Was wurde alles überprüft?
Der Weg zur Validierung ist sehr umfangreich: Im Rahmen der sogenannten ersten Umweltprüfung wurde die Ausgangssituation des Unternehmens umfassend analysiert. Begehungen, Befragungen von Fach- und Führungskräften sowie eine systematische Untersuchung aller umweltbezogenen Themen und Aspekte bildeten die Grundlage. Diese Ergebnisse flossen dann in den Aufbau des Umweltmanagementsystems ein. Dabei wurden alle Tätigkeiten der ENERGIE auf ihre Umweltauswirkungen untersucht – sowohl jene, die das Unternehmen direkt beeinflussen kann, aber auch solche, auf die es nur indirekt Einfluss nimmt, darunter Lieferketten oder Kundenverhalten.
Um Fortschritte messbar zu machen, wurden rückwirkend bis zum Jahr 2022 die Energie- und Ressourcenverbräuche, das Abfallaufkommen sowie die Treibhausgasemissionen ermittelt.
Neu gegründetes Umweltteam
Ein funktionierendes Umweltmanagementsystem lebt von den Menschen, die es tragen. Bei der ENERGIE übernimmt das neu gegründete Umweltteam diese operative Rolle: Es entwickelt das Umweltprogramm mit konkreten Zielen und Maßnahmen, wertet Kennzahlen aus und sorgt dafür, dass Umweltthemen im gesamten Unternehmen präsent bleiben. Alle Mitarbeiterinnen und Mitarbeiter werden aktiv einbezogen – denn kontinuierliche Verbesserung ist eine Gemeinschaftsaufgabe.
Jährliches Umweltprogramm
Strategische Entscheidungen trifft der Umweltlenkungsausschuss: Er definiert die Umweltleitlinien und verabschiedet das jährliche Umweltprogramm. Die treibende Kraft im Hintergrund ist dabei Tamara Finger, Umweltmanagementbeauftragte und Nachhaltigkeitsmanagerin der ENERGIE. Sie verantwortet die Einführung und Pflege des Managementsystems, koordiniert Betriebsprüfungen und Verbesserungsmaßnahmen und ist zentrale Ansprechpartnerin zwischen Team und Unternehmensleitung.

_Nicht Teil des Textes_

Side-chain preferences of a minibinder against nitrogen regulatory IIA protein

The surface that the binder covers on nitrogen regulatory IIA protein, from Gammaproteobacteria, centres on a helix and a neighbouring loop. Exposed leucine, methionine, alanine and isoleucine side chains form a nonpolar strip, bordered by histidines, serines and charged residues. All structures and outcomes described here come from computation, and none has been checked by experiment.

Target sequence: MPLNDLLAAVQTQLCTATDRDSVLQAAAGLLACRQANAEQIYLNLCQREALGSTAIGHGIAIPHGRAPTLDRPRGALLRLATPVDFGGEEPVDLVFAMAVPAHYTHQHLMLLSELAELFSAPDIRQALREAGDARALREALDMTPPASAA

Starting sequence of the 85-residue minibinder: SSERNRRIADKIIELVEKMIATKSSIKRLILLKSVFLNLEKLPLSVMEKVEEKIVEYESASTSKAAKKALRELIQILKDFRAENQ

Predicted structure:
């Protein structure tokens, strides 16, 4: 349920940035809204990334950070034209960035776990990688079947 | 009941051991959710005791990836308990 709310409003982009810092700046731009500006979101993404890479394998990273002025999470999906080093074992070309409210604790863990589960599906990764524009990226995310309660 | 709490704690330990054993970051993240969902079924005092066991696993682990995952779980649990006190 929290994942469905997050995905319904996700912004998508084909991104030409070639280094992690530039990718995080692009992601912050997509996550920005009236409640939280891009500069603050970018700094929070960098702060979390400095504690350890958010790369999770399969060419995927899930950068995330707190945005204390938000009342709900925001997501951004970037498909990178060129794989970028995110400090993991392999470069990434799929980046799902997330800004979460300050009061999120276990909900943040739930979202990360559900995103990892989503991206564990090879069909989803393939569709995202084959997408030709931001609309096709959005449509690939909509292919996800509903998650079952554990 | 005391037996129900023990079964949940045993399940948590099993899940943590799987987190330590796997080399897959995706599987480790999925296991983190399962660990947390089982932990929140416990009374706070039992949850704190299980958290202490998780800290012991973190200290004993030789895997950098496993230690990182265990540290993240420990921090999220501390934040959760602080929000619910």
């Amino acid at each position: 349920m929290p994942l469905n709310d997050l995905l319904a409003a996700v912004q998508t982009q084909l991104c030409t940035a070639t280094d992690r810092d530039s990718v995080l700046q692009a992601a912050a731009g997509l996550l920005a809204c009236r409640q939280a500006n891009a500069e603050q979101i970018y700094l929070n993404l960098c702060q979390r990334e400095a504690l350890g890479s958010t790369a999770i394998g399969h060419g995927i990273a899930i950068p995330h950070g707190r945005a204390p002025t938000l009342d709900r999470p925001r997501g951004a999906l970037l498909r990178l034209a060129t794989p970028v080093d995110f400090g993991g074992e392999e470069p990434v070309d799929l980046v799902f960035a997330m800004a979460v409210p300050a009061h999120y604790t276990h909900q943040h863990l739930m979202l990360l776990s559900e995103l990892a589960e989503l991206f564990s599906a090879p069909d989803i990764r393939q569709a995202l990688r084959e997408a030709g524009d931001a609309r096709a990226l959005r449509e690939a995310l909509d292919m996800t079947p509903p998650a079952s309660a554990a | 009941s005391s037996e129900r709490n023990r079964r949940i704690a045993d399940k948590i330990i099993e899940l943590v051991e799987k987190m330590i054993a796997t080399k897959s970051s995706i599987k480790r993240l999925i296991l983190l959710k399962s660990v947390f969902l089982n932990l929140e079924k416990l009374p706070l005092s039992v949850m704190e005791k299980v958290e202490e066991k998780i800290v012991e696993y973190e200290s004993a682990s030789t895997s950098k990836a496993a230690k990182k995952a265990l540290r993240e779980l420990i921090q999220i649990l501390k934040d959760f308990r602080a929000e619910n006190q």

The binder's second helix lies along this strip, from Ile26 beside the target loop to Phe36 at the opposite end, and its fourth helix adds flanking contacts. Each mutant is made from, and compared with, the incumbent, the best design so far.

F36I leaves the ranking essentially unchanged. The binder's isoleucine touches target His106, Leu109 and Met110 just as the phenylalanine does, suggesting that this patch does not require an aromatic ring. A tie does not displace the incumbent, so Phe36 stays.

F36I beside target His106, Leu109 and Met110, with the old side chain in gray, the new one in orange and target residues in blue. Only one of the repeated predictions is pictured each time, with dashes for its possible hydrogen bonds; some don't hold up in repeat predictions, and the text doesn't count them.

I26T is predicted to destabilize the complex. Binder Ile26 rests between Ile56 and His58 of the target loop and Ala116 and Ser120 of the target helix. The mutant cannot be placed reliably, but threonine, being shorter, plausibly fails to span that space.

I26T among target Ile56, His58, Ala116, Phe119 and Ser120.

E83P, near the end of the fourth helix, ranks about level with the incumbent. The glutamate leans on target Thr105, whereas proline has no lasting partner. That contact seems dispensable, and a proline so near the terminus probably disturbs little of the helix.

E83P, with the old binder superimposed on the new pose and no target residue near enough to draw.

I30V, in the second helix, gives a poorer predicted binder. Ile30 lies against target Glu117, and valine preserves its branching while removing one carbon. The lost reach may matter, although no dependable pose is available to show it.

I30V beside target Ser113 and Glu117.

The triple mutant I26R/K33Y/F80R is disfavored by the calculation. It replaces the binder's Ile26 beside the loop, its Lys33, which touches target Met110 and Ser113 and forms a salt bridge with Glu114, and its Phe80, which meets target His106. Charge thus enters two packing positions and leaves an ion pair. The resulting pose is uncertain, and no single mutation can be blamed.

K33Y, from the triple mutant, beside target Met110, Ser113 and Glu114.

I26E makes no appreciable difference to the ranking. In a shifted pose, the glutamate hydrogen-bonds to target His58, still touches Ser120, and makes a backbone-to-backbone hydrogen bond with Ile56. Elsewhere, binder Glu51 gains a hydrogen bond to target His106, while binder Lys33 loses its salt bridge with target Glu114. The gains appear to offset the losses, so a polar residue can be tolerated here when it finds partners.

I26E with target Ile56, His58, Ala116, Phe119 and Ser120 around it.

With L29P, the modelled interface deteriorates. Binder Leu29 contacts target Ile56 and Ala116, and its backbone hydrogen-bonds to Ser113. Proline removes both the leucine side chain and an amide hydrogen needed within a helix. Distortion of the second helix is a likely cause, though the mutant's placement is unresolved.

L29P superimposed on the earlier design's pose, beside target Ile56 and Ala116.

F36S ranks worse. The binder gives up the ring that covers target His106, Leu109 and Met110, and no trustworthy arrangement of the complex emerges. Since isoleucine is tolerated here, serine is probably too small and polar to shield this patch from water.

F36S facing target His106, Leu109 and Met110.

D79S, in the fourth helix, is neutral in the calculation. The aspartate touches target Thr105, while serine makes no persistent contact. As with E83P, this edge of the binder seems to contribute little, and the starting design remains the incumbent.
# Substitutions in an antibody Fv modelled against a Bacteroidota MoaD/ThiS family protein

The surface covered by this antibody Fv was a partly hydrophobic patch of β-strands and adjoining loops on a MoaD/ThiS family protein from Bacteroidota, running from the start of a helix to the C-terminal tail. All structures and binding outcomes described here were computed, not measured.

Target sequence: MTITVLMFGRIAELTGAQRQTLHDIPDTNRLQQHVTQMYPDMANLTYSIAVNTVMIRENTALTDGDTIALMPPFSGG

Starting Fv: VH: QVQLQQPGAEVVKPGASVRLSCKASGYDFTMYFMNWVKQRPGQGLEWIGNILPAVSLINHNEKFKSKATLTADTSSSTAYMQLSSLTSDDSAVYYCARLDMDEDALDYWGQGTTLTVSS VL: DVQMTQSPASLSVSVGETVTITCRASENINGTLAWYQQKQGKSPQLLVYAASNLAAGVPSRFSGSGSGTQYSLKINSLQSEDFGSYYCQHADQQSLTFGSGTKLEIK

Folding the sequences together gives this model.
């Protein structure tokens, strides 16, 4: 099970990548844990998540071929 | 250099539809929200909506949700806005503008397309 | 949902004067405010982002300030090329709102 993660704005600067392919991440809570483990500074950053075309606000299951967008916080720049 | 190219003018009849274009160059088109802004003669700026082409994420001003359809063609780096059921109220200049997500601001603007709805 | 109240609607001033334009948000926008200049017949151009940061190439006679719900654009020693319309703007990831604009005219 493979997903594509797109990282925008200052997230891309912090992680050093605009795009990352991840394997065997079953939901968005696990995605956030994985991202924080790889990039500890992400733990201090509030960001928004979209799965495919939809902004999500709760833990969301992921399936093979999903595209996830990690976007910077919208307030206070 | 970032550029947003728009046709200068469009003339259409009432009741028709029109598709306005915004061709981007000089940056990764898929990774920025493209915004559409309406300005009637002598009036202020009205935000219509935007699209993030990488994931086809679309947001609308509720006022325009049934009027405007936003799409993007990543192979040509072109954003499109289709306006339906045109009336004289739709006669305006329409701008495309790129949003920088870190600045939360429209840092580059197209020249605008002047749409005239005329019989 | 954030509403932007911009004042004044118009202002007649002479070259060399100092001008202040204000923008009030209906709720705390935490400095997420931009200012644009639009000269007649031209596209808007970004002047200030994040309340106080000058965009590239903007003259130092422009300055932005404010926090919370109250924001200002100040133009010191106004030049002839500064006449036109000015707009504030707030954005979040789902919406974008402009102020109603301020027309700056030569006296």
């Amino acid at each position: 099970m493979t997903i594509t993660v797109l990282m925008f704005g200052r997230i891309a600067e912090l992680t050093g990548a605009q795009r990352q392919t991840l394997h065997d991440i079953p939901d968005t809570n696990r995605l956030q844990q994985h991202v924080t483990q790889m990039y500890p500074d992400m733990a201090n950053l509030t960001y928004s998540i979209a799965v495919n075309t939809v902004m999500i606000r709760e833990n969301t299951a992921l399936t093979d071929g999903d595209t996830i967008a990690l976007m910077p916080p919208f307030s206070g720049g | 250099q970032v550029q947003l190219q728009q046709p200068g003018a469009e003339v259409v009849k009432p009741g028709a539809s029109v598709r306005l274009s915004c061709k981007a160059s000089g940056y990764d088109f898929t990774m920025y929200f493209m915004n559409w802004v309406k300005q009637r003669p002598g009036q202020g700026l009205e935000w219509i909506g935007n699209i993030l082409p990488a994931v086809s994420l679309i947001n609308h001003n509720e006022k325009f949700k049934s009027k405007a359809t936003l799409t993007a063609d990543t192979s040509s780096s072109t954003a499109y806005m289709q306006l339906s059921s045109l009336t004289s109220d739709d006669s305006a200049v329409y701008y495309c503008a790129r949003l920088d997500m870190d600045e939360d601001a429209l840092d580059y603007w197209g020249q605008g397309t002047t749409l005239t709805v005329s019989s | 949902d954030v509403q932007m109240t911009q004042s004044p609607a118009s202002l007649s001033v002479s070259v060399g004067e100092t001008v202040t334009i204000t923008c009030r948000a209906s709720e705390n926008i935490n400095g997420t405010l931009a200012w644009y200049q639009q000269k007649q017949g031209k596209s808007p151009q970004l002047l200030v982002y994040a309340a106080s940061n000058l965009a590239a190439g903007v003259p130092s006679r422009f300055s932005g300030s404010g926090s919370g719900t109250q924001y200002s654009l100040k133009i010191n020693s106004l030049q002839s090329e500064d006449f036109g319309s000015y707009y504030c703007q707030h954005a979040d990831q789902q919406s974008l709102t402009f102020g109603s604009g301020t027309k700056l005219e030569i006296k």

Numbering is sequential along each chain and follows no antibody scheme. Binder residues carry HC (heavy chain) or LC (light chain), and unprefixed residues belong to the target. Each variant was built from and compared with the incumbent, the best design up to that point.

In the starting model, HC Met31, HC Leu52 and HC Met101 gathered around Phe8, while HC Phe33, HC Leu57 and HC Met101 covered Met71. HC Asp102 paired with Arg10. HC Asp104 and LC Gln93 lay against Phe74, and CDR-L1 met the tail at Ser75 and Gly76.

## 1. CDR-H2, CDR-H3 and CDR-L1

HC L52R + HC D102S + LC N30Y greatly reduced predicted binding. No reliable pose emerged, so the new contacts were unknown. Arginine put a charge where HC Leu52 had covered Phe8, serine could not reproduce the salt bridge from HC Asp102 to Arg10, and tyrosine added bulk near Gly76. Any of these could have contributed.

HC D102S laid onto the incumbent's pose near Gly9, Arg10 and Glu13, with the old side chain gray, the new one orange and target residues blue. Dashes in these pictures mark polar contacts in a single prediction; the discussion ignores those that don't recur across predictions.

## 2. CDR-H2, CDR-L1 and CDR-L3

Auf Basis der identifizierten Umweltaspekte sowie einer umfassenden Chancen- und Risikoanalyse hat die ENERGIE ein Umweltprogramm mit messbaren Zielen erarbeitet. Das Ziel: ökologische Verantwortung und wirtschaftliches Handeln in Einklang bringen und so einen aktiven Beitrag zur Energiewende und zum Umweltschutz leisten. Das Programm wird regelmäßig bewertet und jährlich fortgeschrieben. Denn EMAS ist kein einmaliger Meilenstein, sondern ein kontinuierlicher Verbesserungsprozess.
Energiewende aktiv gestalten
„Als regionaler Energieversorger fühlen wir uns dazu aufgerufen, durch Eigeninitiative und eigene Investitionen die Energiewende vor Ort aktiv mitzugestalten. Der systematische Ansatz des Umweltmanagementsystems ist dabei eine wichtige Grundlage, um den Umweltschutz in unseren betrieblichen Prozessen sinnvoll zu verankern“, so Tamara Finger.
Der Ausbau der erneuerbaren Energien und die Beteiligung an entsprechenden Projekten war und ist der richtige Weg, gerade angesichts der Herausforderungen auf den Energiemärkten. Die EMAS-Validierung ist dabei kein Abschluss, sondern ein klares Signal: DIE ENERGIE stellt Nachhaltigkeit, Umwelt- und Klimaschutz ganz oben auf ihre Agenda und handelt danach.
Jedes Jahr werden neue Umweltziele gesetzt, um noch ressourcenschonender und energieeffizienter zu wirtschaften. EMAS gibt dabei die konsequente Richtung vor.